Danah Zohar menawarkan enam jalan untuk menumbuhkan kecerdasan kecerdasan spiritual antara
lain . Jalan I : Jalan Tugas; Jalan II : Jalan Pengasuhan; Jalan III : Jalan Pengetahuan; Jalan IV : Jalan
Perubahan Pribadi; Jalan V : Jalan Persaudaraan; Jalan VI : Jalan Kepemimpinan yang Penuh
Pengabdian.Yang pada akhirnya semua jalan menuju dan berasal dari pusat yaitu kembali kedunia.
Menurut Jalaluddin Rahmat ada berbagai teknik untuk mengungkapkan makna; tetapi ada lima
situasi ketika makna membersit ke luar dan mengubah hidup kita-menyusun hidup kita yang porak-
poranda. Pertama, makna kita temukan ketika kita menemukan diri kita (self discovery); kedua, makna
muncul ketika kita menentukan pilihan; ketiga, makna ditemukan ketika kita merasa istimewa, unik, dan
tak tergantikan oleh orang lain;keempat, makna membersit dalam tanggung jawab; kelima, makna
mencuat dalam situasi transendensi, gabungan dari keempat hal diatas.

Dalam menumbuhkan spiritual dapat juga dengan memakai ESQ yang diperkenalkan oleh AG
Agustian, dengan ESQ seseorang mampu mengendalikan emosinya karena di dalam dirinya mulai
tumbuh “hot spot” (fitrah). Semakin baik ESQ seseorang tentu kemampuan mengendalikan diri akan
semakin baik pula.

Selain ESQ ada juga yang namanya Transenden Intelligency (TI) yang berarti kecedasan ruhaniah.
Menurut Toto Tasmara (2001) salah satu indicator kecerdasan ruhaniah itu adalah taqwa. Orang yang
bertaqwa menurut Tasmara adalah orang yang bertanggung jawab, memegang amanah dan penuh rasa
cinta. Selain itu pada diri orang yang bertaqwa juga terdapat ciri : memiliki visi dan misi, merasakan
kehadiran Allah Swt, berzikir dan berdoa, sabar, cenderung kepada kebaikan, memiliki empati, berjiwa
besar, dan bersifat melayani.

2. Menumbuhkan Sifat Melayani

Pada masa pergerakan para pemimpin kita tidak mau bekerja pada pemerintahan kolonial.
Mereka para pemimpin pergerakan memilih usaha sendiri meskipun dengan ruang yang sempit pada
waktu itu.

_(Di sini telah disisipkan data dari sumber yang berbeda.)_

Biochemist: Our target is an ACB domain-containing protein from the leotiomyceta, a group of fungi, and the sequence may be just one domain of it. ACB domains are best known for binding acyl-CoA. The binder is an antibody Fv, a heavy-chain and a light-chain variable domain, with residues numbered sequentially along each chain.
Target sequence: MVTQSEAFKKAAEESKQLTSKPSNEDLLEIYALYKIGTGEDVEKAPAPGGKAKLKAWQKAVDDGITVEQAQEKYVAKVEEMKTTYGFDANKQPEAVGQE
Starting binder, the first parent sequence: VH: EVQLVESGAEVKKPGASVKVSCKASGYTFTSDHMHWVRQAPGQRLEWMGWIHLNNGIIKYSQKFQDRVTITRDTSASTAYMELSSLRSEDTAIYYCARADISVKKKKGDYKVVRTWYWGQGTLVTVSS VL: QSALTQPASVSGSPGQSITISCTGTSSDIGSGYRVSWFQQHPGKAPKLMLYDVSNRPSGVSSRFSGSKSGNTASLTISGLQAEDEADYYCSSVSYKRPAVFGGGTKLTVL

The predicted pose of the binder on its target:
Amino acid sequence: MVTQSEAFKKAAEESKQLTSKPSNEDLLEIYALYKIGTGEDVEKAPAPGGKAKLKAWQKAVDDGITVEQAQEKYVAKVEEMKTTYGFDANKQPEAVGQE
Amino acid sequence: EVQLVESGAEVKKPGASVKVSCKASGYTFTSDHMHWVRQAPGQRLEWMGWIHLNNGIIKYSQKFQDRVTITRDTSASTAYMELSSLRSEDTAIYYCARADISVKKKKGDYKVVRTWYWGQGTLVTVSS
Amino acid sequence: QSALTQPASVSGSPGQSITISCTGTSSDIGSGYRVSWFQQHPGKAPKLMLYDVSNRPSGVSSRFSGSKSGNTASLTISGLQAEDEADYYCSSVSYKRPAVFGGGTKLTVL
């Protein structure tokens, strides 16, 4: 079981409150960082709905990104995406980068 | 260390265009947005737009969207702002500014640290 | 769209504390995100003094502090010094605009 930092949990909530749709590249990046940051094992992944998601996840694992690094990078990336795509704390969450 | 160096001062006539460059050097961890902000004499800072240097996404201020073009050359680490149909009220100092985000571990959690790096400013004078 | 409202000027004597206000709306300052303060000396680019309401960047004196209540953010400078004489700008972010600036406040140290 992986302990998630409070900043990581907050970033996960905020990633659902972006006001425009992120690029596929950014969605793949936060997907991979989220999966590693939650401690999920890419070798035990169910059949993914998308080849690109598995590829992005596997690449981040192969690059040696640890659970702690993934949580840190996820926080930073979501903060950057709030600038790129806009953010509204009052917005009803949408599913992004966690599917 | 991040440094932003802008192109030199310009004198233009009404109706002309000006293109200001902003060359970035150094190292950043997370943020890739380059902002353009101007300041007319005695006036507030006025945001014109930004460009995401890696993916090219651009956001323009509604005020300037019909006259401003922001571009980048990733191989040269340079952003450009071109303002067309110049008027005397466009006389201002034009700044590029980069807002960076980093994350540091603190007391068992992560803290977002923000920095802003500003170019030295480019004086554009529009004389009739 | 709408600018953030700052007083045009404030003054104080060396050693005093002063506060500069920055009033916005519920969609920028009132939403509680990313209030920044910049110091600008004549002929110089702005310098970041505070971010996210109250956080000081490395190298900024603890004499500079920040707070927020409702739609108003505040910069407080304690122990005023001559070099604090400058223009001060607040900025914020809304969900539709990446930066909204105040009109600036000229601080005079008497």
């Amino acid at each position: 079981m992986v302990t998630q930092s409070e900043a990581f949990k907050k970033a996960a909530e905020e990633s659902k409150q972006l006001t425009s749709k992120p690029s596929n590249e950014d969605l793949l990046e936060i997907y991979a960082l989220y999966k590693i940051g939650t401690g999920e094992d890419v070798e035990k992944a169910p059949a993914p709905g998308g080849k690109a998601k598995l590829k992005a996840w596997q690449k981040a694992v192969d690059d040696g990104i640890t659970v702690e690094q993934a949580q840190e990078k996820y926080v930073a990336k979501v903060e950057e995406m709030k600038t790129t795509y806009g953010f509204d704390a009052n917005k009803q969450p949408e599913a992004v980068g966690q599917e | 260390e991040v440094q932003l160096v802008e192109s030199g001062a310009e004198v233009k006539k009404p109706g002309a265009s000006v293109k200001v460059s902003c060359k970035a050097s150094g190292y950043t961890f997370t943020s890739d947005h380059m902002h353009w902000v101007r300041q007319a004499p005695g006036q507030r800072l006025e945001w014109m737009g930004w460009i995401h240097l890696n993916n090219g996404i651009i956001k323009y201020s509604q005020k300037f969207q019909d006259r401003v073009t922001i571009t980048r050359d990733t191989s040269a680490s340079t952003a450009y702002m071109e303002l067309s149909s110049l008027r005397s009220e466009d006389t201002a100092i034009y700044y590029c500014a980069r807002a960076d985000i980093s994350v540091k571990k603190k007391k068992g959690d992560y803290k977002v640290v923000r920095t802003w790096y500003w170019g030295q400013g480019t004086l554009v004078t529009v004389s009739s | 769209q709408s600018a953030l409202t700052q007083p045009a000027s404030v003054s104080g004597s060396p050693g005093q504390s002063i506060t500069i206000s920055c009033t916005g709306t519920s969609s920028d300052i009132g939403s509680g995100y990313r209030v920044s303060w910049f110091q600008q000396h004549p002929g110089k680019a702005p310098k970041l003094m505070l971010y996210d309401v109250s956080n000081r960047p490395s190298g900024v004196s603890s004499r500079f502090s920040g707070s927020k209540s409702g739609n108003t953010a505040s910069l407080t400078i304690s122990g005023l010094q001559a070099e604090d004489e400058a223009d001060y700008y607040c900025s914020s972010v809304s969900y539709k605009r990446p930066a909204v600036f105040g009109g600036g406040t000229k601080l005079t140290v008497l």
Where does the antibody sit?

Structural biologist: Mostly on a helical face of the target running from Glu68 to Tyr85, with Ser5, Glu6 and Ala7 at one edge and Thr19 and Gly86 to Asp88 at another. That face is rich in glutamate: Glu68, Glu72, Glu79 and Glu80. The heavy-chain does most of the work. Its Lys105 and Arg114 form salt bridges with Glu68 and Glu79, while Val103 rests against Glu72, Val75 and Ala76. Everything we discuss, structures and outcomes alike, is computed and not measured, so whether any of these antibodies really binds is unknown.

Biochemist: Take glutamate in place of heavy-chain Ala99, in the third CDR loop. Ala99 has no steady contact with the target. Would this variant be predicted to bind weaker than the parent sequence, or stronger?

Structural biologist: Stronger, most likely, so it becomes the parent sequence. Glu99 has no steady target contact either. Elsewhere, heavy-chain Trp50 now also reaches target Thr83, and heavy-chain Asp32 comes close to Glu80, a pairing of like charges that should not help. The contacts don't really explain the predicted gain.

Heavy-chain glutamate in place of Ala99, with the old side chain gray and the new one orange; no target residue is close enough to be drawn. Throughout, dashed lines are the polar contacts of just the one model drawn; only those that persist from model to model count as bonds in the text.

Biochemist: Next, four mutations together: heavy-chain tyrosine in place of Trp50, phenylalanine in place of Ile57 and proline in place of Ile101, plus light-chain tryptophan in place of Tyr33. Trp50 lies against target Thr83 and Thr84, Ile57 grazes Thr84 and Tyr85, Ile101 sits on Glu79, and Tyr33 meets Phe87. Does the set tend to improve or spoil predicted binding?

Faham kepemimpinan pergerakan disikapi dan diamalkan sebagai kesempatan untuk
melayani, bukan untuk dilayani. Akan tetapi faham ini tidak berlanjut pada masa sesudahnya, para
birokrat ternyata bagaikan raja yang setiap saat harus siap untuk dilayani. Masyarakat yang sudah susah
dan miskin terpaksa harus melayani mental para pemimpin yang rakus dan culas. Pelayanan kepada
masyarakat yang seharusnya mudah dipersulit dengan birokrasi yang dibuat sesukanya. Mengutip
catatan Guru Besar Ilmu Politik Universitas Airlangga Ramlan Surbakti mengenai fenomena birokrasi di
Indonesia, kewenangan besar dimiliki birokrat sehingga hampir semua aspek kehidupan masyarakat
ditangani birokrasi.

Kewenangan yang terlalu besar itu bahkan akhirnya menonjolkan peran birokrasi sebagai
pembuat kebijakan ketimbang pelaksana kebijakan, lebih bersifat menguasai daripada melayani
masyarakat. Akhirnya, wajar saja jika kemudian birokrasi lebih dianggap sebagai sumber masalah atau
beban masyarakat ketimbang sumber solusi bagi masalah yang dihadapi masyarakat.Fenomena itu
terjadi karena tradisi birokrasi yang dibentuk lebih sebagai alat penguasa untuk menguasai masyarakat
dan segala sumber dayanya. Dengan kata lain, birokrasi lebih bertindak sebagai pangreh praja daripada
pamong praja. Bahkan kemudian terjadi politisasi birokrasi. Pada rezim Orde Baru, birokrasi menjadi alat
mempertahankan kekuasaan.

Dengan perubahan paradigma yang akhir-akhir ini sering terdengar bahwa kualitas pelayanan
pada masyarakat merupakan salah satu masalah yang mendapat perhatian serius oleh aparatur
pemerintah. Hal ini dibuktikan dalam keputusan MenPAN Nomer 81 Tahun 1993 kemudian dipertegas
dengan inpres I/95, kemudian disusul dengan Surat Edaran Menko-Wasbang/PAN No.
56/MK.WASPAN/6/98.Dalam manajemen pelayanan dikenal kepemimpinan-pelayan yaitu pemimpin
yang lebih dulu melayani. Disyaratkan kemampuan menganalisis dan mengembangkan kemampuan
logika dan analitis termasuk mengenali ciri khas pemimpin-pelayan yang bisa ditiru. Spears (1999)
mengetengahkan ciri khas pemimpin-pelayan sebagai berikut :

1. Pemimpin-pelayan menyatakan tanggungjawab yang tidak terbatas untuk orang lain, dengan
jalan kita menerima orang lain apa adanya, kita harus belajar memberikan empati;

2. Pemimpin-pelayan mengenal dirinya sendiri dengan baik, ciri khas ini adalah sebuah komitmen
seumur hidup, tetapi merupakan landasan untuk menjadi pemimpin-pelayan;

3. Pemimpin-pelayan adalah pemegang wawasan yang membebaskan, ciri khas ini adalah kunci
dari kegiatan pelayanan yang mendahulukan kepuasaan pelanggan karena mereka merasakan
suatu nilai lebih apabila bergabung dengan kita;

4. Pemimpin-pelayan adalah pemakai bujukan, ciri khas ini pemimpin-pelayan berusaha untuk
tidak mengendalikan orang lain, pendekatan yang digunakan adalah berusaha mengembangkan
pengertian;

5. Pemimpin-pelayan adalah pembangun masyarakat;

6. Pemimpin-pelayan menggunakan kekuasaan secara etis.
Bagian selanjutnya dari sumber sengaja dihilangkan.